3. Technical decisions need to be made
To achieve interoperability in the future, central banks will need to make decisions about the technology used by CBDCs, including ledgers, distributed ledgers and whether to incorporate blockchains. All CBDCs are traceable and their relationship to governments, businesses and individuals needs to be further clarified. Further, the relationship between CBDC and past settlement systems, and the ability to obtain corporate ESG credentials through CBDC technology should also be concerned.
Simply put, a stablecoin is a digital currency that links cryptocurrencies to fiat currencies. Stablecoins are different from Bitcoin in that they are backed to a certain extent by the state, such as the deposit part is regulated by the state and is included in the deposit protection scheme. Stablecoins have all the advantages of digital currencies such as transportability, continuous settlement, traceability, cross-border interoperability, low transaction fees and programmability relative to traditional payment infrastructure.

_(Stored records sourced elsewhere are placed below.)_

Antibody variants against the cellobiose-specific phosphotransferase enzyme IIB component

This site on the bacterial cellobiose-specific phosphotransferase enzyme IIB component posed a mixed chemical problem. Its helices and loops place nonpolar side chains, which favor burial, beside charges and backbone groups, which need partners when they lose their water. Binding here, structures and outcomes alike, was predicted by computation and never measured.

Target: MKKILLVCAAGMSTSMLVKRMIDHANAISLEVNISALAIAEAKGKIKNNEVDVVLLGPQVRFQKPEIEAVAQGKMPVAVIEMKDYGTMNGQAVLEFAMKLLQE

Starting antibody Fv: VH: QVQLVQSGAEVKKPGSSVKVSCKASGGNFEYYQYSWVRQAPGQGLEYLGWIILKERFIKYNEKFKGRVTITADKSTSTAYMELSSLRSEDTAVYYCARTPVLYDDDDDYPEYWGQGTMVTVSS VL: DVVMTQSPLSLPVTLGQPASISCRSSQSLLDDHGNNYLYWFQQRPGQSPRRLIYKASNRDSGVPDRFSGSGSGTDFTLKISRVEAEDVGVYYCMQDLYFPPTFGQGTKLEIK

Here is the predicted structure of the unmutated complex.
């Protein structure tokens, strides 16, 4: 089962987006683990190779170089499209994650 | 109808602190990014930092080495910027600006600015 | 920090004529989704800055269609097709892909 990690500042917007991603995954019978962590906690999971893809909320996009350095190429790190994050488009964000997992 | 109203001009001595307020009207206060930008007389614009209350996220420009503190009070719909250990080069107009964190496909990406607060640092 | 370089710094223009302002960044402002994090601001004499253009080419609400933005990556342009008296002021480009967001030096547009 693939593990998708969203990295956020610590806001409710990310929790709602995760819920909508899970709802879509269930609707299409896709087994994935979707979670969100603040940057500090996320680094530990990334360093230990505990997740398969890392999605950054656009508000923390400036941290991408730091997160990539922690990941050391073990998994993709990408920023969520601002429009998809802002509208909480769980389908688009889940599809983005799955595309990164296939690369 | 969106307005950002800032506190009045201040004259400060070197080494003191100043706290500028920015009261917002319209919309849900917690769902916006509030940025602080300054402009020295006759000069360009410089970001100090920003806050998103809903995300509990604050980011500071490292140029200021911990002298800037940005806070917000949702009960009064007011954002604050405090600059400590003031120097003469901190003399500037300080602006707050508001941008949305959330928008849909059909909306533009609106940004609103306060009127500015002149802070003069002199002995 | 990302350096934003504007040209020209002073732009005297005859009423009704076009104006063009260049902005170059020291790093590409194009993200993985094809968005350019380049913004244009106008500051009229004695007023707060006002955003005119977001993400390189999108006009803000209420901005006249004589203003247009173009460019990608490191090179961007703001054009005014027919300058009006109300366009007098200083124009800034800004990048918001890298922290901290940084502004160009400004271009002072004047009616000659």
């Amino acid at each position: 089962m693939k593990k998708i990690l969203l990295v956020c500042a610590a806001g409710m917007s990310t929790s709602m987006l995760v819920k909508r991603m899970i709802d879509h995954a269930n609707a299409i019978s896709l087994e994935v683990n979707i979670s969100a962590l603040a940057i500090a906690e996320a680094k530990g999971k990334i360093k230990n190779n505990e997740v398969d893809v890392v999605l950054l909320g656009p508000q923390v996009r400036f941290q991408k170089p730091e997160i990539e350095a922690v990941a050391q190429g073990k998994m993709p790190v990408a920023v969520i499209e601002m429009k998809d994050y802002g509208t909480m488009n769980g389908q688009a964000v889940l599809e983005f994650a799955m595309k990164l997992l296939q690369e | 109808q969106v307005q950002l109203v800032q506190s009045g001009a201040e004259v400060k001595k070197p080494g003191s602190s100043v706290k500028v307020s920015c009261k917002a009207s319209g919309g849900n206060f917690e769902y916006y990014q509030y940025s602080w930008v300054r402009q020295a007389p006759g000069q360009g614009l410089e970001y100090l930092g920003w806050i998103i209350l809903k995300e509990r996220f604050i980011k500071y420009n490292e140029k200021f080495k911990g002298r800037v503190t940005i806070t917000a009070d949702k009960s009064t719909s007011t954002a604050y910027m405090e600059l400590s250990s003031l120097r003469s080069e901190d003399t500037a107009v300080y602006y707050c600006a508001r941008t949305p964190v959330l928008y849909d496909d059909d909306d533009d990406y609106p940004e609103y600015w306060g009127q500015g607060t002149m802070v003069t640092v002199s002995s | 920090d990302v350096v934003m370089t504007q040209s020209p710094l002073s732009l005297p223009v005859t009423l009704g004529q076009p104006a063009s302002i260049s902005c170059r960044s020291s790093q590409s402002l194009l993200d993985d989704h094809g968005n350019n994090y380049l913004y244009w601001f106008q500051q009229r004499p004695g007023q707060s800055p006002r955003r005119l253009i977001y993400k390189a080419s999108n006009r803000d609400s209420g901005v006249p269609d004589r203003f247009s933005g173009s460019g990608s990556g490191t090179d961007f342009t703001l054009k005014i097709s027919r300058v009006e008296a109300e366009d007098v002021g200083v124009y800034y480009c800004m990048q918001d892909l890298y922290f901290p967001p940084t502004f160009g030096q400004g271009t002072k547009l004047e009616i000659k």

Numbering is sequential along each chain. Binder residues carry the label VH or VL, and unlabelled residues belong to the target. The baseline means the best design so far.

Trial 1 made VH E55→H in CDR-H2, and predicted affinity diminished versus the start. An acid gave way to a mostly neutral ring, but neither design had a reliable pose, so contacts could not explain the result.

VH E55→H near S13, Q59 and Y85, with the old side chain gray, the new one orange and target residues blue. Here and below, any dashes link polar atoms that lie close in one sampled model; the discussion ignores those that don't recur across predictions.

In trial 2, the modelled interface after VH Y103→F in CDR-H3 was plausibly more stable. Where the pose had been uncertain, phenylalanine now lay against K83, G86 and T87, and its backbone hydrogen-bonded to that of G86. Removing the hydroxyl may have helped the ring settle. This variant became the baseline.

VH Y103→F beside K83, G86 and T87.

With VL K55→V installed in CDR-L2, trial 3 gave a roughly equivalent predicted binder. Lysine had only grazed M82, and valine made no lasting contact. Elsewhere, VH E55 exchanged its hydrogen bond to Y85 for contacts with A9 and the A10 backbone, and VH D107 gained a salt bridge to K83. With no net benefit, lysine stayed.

Stablecoins have four key characteristics: 1) Certification: The certification report is an important part of the stablecoin system, completed by certified professional service agencies, which confirms the existence of the underlying assets that support the stablecoin; 2) The nature of the reserve asset: required A range of high-quality, highly liquid assets to ensure the proper functioning of well-designed stablecoins; 3) Regulation and registration: Stablecoins and the legal entities responsible for their operations must be regulated by a strong regulatory body that must Established in a jurisdiction with mature laws and good governance to reduce the risk of financial crime; 4) Technology: The effect of stablecoins depends on how well their underlying technology is integrated with traditional non-blockchain technologies.
Currently, there are several stablecoins in the market. The chart below shows the change in market capitalization of the top ten stablecoins by market capitalization (as of March 1, 2022). The total market capitalization of stablecoins is expected to reach about $190 billion by early 2022.
Figure: Changes in the scale of the top ten stablecoins by market capitalization
In addition, the stability of stablecoin prices depends on the transparency of the operations of stablecoin suppliers and custodians holding relevant fiat deposits. For a stablecoin backed by fiat currency, the most important thing is to prove that the stablecoin is backed by fiat currency one-to-one. The fiat currency balance held in the deposit account must be equal to (or greater than) the number of stablecoins in circulation. External audits of stablecoin operators can demonstrate continued support and assurance of their stablecoins, as public audit results can further enhance confidence in stablecoins.